“We have to be careful as this threat from Russia is not necessarily the threat we want, it’s the threat Putin actually makes. If we look at the ways Russia engages in hybrid warfare, they attack on all fronts: they attack using money, through corruption, they use information warfare, they use organized crime, they use subversion, they use divide and rule tactics, they use the little green men and they use military. You can only be safe when you’ve covered all the points of vulnerability and it’s not enough to say – we’ve secured ourselves on the things we think are important, we have to secure ourselves on the things Putin thinks are important,” Lucas told journalists on Thursday.
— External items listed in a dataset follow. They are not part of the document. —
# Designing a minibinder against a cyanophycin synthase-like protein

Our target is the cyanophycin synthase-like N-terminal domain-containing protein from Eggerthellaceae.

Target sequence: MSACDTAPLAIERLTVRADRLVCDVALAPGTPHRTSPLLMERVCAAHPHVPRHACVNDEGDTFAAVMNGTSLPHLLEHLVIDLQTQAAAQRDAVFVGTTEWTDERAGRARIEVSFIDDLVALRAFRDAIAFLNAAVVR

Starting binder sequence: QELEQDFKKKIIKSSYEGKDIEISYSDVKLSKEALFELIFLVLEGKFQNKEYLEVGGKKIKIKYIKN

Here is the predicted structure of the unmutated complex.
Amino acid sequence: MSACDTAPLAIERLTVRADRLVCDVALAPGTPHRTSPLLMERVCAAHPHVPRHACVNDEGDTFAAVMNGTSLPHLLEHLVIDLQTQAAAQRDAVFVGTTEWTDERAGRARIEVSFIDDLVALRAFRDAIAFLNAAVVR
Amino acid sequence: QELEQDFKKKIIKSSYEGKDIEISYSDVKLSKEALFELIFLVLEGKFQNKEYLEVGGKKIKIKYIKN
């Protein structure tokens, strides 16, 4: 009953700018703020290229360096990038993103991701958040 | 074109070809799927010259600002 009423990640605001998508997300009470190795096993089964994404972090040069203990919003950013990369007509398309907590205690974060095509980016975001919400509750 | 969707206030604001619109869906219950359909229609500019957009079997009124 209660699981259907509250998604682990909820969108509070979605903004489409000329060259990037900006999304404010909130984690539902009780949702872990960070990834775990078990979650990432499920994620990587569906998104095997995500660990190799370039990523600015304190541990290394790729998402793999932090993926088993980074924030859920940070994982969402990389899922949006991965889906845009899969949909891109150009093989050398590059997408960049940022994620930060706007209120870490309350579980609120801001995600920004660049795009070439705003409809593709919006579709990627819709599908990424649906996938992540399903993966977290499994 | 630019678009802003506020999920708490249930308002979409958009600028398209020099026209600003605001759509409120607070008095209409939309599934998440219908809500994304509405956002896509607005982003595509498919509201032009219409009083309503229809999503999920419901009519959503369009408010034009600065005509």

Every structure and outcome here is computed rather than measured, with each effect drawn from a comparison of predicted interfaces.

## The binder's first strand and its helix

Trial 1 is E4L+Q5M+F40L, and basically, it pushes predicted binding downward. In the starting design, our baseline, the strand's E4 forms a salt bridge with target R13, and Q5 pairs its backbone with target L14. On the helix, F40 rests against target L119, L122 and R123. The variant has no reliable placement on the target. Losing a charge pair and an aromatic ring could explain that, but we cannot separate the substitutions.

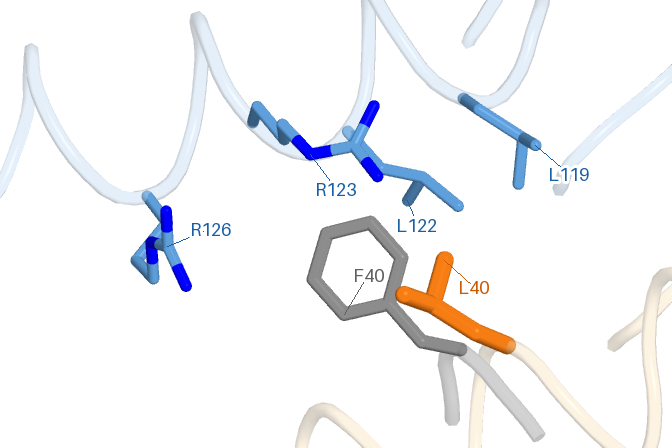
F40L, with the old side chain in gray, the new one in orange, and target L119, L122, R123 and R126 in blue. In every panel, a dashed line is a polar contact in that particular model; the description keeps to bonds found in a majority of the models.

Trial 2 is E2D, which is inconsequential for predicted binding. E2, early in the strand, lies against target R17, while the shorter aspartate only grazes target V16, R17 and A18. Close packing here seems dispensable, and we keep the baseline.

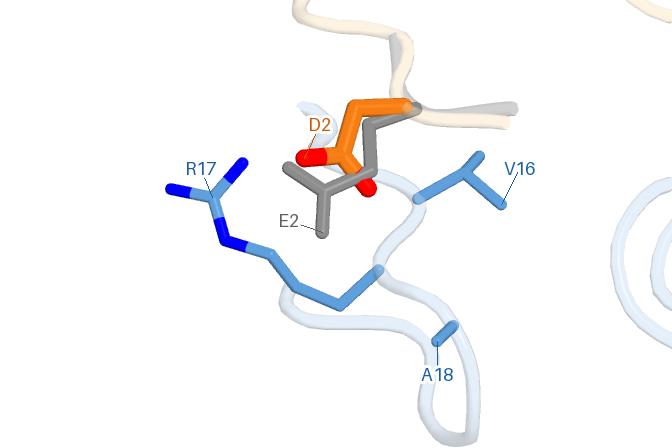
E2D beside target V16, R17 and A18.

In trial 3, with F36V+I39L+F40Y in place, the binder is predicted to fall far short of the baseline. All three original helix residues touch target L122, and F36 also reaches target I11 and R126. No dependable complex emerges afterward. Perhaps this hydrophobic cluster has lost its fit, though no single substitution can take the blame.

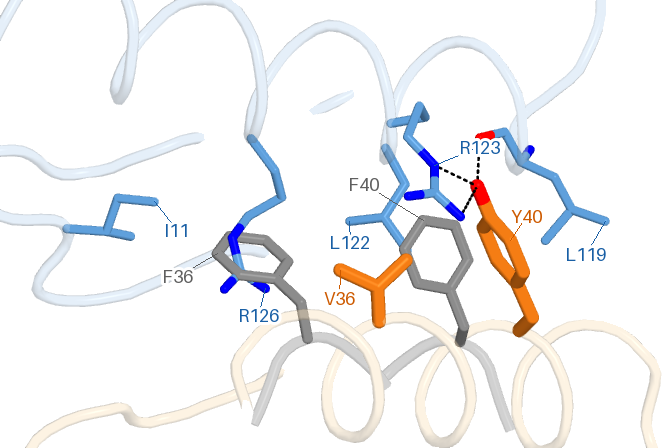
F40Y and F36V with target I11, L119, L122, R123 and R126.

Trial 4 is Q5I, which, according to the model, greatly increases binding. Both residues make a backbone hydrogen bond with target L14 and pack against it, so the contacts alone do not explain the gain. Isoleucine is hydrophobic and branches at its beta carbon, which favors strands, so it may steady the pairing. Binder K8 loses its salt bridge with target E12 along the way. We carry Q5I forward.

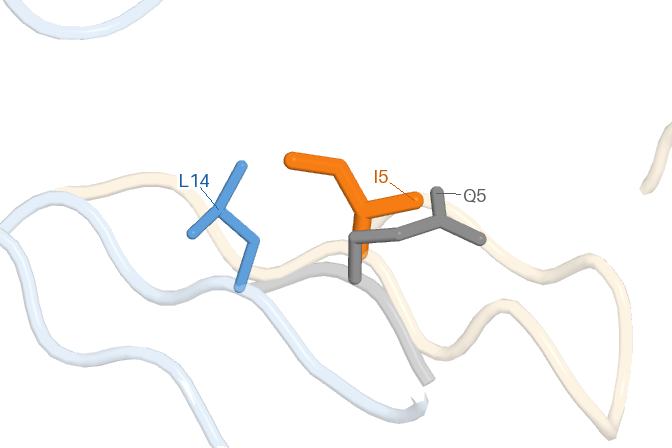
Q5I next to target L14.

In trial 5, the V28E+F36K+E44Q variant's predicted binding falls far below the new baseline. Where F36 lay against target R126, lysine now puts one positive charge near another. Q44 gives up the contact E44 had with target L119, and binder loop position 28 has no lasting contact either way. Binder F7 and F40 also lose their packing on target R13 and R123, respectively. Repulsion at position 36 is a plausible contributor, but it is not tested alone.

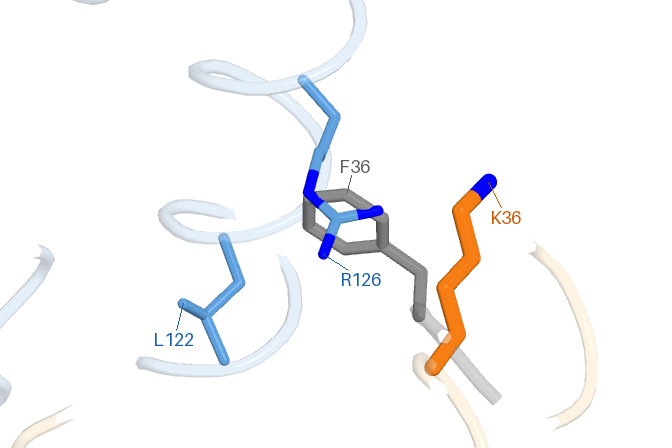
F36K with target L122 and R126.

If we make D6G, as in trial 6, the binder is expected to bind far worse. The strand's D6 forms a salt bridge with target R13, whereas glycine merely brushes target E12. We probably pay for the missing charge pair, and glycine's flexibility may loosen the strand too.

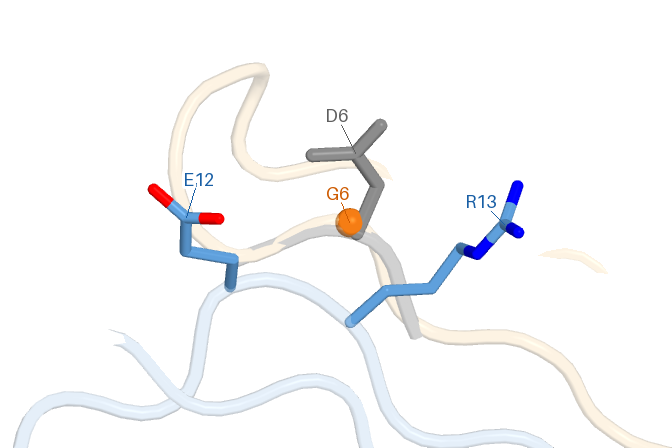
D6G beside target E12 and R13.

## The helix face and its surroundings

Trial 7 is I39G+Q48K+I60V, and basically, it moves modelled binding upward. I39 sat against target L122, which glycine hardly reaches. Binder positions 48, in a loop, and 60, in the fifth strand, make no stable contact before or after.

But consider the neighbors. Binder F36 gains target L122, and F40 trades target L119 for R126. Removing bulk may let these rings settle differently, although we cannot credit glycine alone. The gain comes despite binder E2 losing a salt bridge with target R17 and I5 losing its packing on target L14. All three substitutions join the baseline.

In his words, the Maidan in Ukraine was a wake-up call for Europe but it, unfortunately, fell asleep again.
“Every time I think the West has gotten the message, it shuts its eyes and goes back to sleep again. So it’s not enough of a wake up call, I am afraid,” Lucas said, adding, however, that Putin also sparked positive changes in Europe, especially in the area of defense.
“We need to work more with Sweden and Finland and I am glad that Mr. Putin is helping in waking up the Swedes to the needs to spend more on defense and we should thank him for that. I am glad that defense spending is going up,” he said.
Later delivering a lecture “Lithuanian Lessons”, Lucas said the West did not learn the Baltic states’ lesson in 1991.
“We didn’t listen. And it has been very expensive and painful price of our education, for our Lithuanian lessons. (…) And what is tragic about it, that the price is being paid not by westerners, but by Ukrainians,” the British journalist said.
Also on Thursday, Lucas received an honorary doctorate from Lithuania’s Vytautas Magnus University in Kaunas.
“It’s a tremendous honor to be an honorary doctor – I have a rather modest academic career. (…) This is an important new stage of my life to have some academic title as I come from an academic family,” Lucas said.
Lucas works for The Economist, writing on energy security, spying, Russia’s foreign and security policy as well as on political and economic issues in Eastern Europe.